YOUR OBJECTIVE: An unchanged copy of each entry below is needed; keep the pictures out of it.

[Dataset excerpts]
-=-=-
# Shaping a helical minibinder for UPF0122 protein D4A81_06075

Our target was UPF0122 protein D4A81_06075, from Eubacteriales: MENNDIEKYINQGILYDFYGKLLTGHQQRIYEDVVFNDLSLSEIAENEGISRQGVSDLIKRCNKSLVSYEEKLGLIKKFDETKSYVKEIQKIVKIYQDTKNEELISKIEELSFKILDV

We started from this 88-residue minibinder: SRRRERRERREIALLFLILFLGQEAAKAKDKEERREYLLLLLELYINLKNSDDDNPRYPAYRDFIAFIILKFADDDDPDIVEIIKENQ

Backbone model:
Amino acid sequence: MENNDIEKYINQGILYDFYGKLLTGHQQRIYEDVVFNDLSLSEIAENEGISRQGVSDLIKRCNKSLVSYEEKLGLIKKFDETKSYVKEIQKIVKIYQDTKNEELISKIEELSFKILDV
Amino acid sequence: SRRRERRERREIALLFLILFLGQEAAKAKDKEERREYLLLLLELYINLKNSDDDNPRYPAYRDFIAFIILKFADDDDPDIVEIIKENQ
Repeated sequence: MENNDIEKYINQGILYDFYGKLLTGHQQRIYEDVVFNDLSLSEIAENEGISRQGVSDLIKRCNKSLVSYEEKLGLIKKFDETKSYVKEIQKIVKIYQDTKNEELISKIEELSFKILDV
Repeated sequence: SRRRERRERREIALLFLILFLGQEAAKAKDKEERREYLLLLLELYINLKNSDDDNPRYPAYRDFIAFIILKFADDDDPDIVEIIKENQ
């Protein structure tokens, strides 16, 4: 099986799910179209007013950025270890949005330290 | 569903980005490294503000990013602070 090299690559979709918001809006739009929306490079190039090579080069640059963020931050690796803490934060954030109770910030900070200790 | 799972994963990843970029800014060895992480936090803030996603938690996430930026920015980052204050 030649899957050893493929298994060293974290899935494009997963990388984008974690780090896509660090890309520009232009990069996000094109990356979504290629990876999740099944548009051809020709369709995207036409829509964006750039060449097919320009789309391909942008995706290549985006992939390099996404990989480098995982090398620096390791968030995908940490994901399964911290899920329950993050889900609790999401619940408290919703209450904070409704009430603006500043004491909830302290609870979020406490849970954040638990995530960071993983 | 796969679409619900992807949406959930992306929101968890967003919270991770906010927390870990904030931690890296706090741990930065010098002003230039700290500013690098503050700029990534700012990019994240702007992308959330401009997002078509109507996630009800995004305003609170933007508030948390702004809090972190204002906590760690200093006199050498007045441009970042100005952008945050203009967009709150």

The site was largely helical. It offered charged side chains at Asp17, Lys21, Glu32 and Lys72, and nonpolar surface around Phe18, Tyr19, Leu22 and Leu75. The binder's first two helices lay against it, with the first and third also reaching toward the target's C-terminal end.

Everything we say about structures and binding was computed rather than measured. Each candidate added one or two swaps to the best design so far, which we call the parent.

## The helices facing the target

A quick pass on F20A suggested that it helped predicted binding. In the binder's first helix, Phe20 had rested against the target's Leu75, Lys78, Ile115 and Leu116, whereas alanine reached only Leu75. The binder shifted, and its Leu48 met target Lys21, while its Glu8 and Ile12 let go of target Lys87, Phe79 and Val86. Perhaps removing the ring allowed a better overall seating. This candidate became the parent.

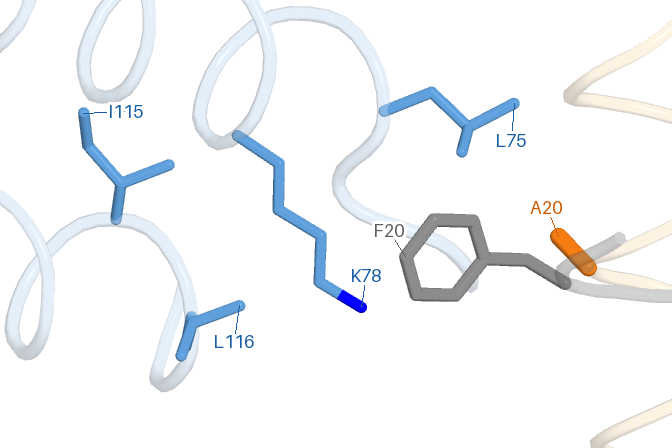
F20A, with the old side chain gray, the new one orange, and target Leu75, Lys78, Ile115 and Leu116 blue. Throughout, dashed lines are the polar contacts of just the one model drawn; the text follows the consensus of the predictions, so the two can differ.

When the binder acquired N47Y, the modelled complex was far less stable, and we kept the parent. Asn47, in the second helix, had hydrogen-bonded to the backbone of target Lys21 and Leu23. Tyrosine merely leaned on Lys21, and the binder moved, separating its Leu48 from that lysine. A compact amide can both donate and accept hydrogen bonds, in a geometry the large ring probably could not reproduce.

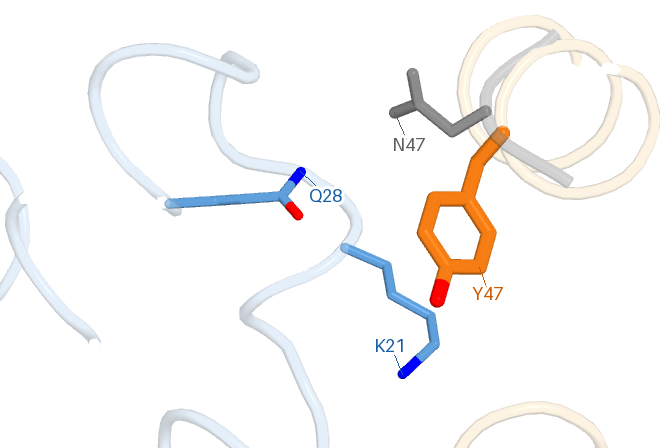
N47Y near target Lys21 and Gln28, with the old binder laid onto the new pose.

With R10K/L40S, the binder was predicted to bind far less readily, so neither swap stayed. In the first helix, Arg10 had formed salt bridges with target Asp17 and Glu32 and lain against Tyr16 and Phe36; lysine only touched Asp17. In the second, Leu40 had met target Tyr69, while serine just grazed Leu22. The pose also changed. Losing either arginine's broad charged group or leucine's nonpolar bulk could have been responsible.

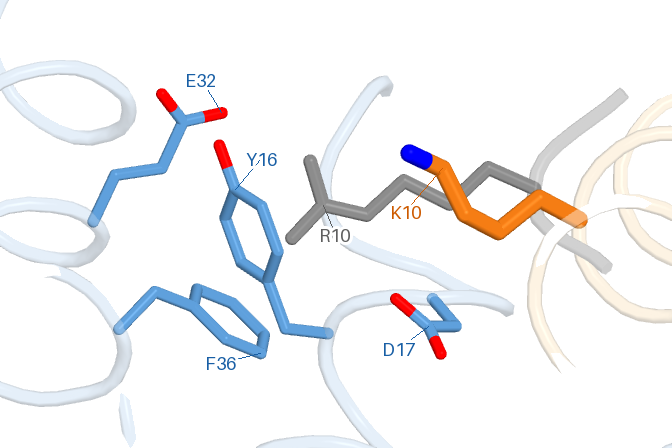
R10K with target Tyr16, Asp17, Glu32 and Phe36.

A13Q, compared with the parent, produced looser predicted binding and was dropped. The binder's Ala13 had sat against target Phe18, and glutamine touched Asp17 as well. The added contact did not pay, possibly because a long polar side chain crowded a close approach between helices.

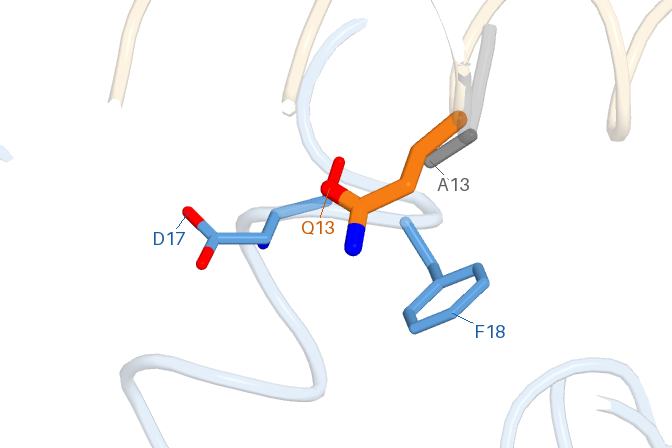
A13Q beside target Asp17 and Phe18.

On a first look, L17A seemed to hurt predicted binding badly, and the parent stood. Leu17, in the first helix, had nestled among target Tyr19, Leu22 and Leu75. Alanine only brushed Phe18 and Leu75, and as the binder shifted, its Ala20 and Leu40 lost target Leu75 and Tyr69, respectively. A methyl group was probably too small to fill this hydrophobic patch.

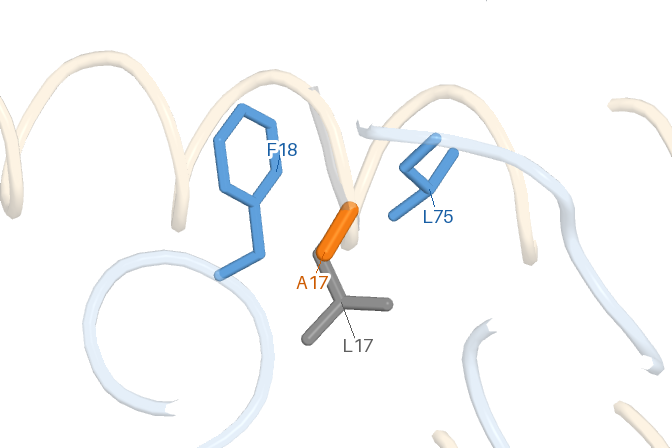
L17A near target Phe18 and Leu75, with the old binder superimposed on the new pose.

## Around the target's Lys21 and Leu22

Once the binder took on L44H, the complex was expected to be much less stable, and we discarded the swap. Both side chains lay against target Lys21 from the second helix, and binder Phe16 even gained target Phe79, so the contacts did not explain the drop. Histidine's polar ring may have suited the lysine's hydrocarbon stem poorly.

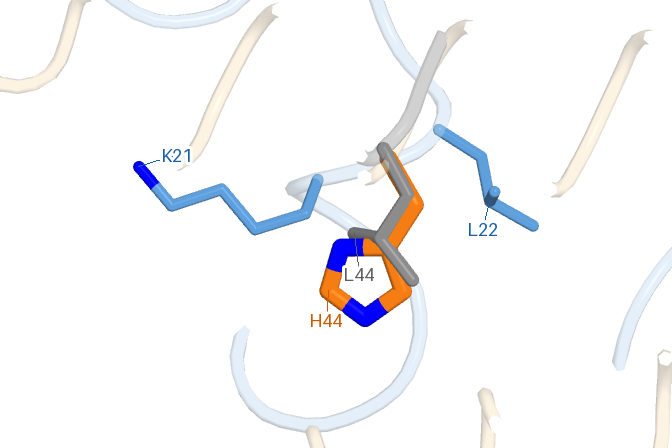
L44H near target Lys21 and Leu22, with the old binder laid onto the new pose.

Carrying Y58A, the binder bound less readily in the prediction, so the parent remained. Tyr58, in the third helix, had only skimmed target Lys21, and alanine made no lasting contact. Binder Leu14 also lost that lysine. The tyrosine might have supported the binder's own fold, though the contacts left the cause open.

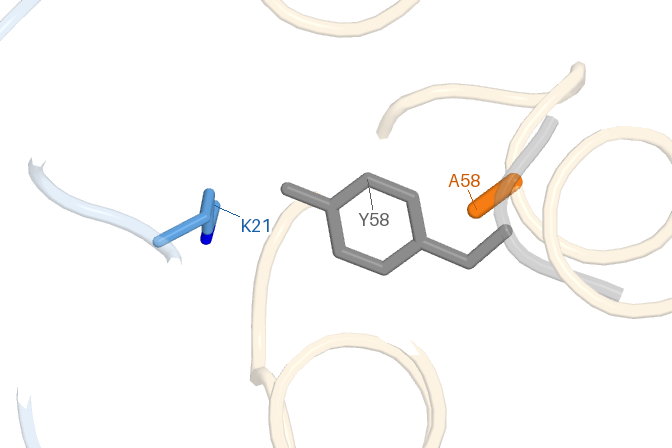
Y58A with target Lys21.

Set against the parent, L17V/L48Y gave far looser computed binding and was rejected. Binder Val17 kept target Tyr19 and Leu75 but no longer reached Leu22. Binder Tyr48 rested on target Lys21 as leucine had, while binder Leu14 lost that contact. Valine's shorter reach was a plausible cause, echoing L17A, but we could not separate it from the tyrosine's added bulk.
-=-=-
RESULT:
# Shaping a helical minibinder for UPF0122 protein D4A81_06075

Our target was UPF0122 protein D4A81_06075, from Eubacteriales: MENNDIEKYINQGILYDFYGKLLTGHQQRIYEDVVFNDLSLSEIAENEGISRQGVSDLIKRCNKSLVSYEEKLGLIKKFDETKSYVKEIQKIVKIYQDTKNEELISKIEELSFKILDV

We started from this 88-residue minibinder: SRRRERRERREIALLFLILFLGQEAAKAKDKEERREYLLLLLELYINLKNSDDDNPRYPAYRDFIAFIILKFADDDDPDIVEIIKENQ

Backbone model:
Amino acid sequence: MENNDIEKYINQGILYDFYGKLLTGHQQRIYEDVVFNDLSLSEIAENEGISRQGVSDLIKRCNKSLVSYEEKLGLIKKFDETKSYVKEIQKIVKIYQDTKNEELISKIEELSFKILDV
Amino acid sequence: SRRRERRERREIALLFLILFLGQEAAKAKDKEERREYLLLLLELYINLKNSDDDNPRYPAYRDFIAFIILKFADDDDPDIVEIIKENQ
Repeated sequence: MENNDIEKYINQGILYDFYGKLLTGHQQRIYEDVVFNDLSLSEIAENEGISRQGVSDLIKRCNKSLVSYEEKLGLIKKFDETKSYVKEIQKIVKIYQDTKNEELISKIEELSFKILDV
Repeated sequence: SRRRERRERREIALLFLILFLGQEAAKAKDKEERREYLLLLLELYINLKNSDDDNPRYPAYRDFIAFIILKFADDDDPDIVEIIKENQ
């Protein structure tokens, strides 16, 4: 099986799910179209007013950025270890949005330290 | 569903980005490294503000990013602070 090299690559979709918001809006739009929306490079190039090579080069640059963020931050690796803490934060954030109770910030900070200790 | 799972994963990843970029800014060895992480936090803030996603938690996430930026920015980052204050 030649899957050893493929298994060293974290899935494009997963990388984008974690780090896509660090890309520009232009990069996000094109990356979504290629990876999740099944548009051809020709369709995207036409829509964006750039060449097919320009789309391909942008995706290549985006992939390099996404990989480098995982090398620096390791968030995908940490994901399964911290899920329950993050889900609790999401619940408290919703209450904070409704009430603006500043004491909830302290609870979020406490849970954040638990995530960071993983 | 796969679409619900992807949406959930992306929101968890967003919270991770906010927390870990904030931690890296706090741990930065010098002003230039700290500013690098503050700029990534700012990019994240702007992308959330401009997002078509109507996630009800995004305003609170933007508030948390702004809090972190204002906590760690200093006199050498007045441009970042100005952008945050203009967009709150």

The site was largely helical. It offered charged side chains at Asp17, Lys21, Glu32 and Lys72, and nonpolar surface around Phe18, Tyr19, Leu22 and Leu75. The binder's first two helices lay against it, with the first and third also reaching toward the target's C-terminal end.

Everything we say about structures and binding was computed rather than measured. Each candidate added one or two swaps to the best design so far, which we call the parent.

## The helices facing the target

A quick pass on F20A suggested that it helped predicted binding. In the binder's first helix, Phe20 had rested against the target's Leu75, Lys78, Ile115 and Leu116, whereas alanine reached only Leu75. The binder shifted, and its Leu48 met target Lys21, while its Glu8 and Ile12 let go of target Lys87, Phe79 and Val86. Perhaps removing the ring allowed a better overall seating. This candidate became the parent.

F20A, with the old side chain gray, the new one orange, and target Leu75, Lys78, Ile115 and Leu116 blue. Throughout, dashed lines are the polar contacts of just the one model drawn; the text follows the consensus of the predictions, so the two can differ.

When the binder acquired N47Y, the modelled complex was far less stable, and we kept the parent. Asn47, in the second helix, had hydrogen-bonded to the backbone of target Lys21 and Leu23. Tyrosine merely leaned on Lys21, and the binder moved, separating its Leu48 from that lysine. A compact amide can both donate and accept hydrogen bonds, in a geometry the large ring probably could not reproduce.

N47Y near target Lys21 and Gln28, with the old binder laid onto the new pose.

With R10K/L40S, the binder was predicted to bind far less readily, so neither swap stayed. In the first helix, Arg10 had formed salt bridges with target Asp17 and Glu32 and lain against Tyr16 and Phe36; lysine only touched Asp17. In the second, Leu40 had met target Tyr69, while serine just grazed Leu22. The pose also changed. Losing either arginine's broad charged group or leucine's nonpolar bulk could have been responsible.

R10K with target Tyr16, Asp17, Glu32 and Phe36.

A13Q, compared with the parent, produced looser predicted binding and was dropped. The binder's Ala13 had sat against target Phe18, and glutamine touched Asp17 as well. The added contact did not pay, possibly because a long polar side chain crowded a close approach between helices.

A13Q beside target Asp17 and Phe18.

On a first look, L17A seemed to hurt predicted binding badly, and the parent stood. Leu17, in the first helix, had nestled among target Tyr19, Leu22 and Leu75. Alanine only brushed Phe18 and Leu75, and as the binder shifted, its Ala20 and Leu40 lost target Leu75 and Tyr69, respectively. A methyl group was probably too small to fill this hydrophobic patch.

L17A near target Phe18 and Leu75, with the old binder superimposed on the new pose.

## Around the target's Lys21 and Leu22

Once the binder took on L44H, the complex was expected to be much less stable, and we discarded the swap. Both side chains lay against target Lys21 from the second helix, and binder Phe16 even gained target Phe79, so the contacts did not explain the drop. Histidine's polar ring may have suited the lysine's hydrocarbon stem poorly.

L44H near target Lys21 and Leu22, with the old binder laid onto the new pose.

Carrying Y58A, the binder bound less readily in the prediction, so the parent remained. Tyr58, in the third helix, had only skimmed target Lys21, and alanine made no lasting contact. Binder Leu14 also lost that lysine. The tyrosine might have supported the binder's own fold, though the contacts left the cause open.

Y58A with target Lys21.

Set against the parent, L17V/L48Y gave far looser computed binding and was rejected. Binder Val17 kept target Tyr19 and Leu75 but no longer reached Leu22. Binder Tyr48 rested on target Lys21 as leucine had, while binder Leu14 lost that contact. Valine's shorter reach was a plausible cause, echoing L17A, but we could not separate it from the tyrosine's added bulk.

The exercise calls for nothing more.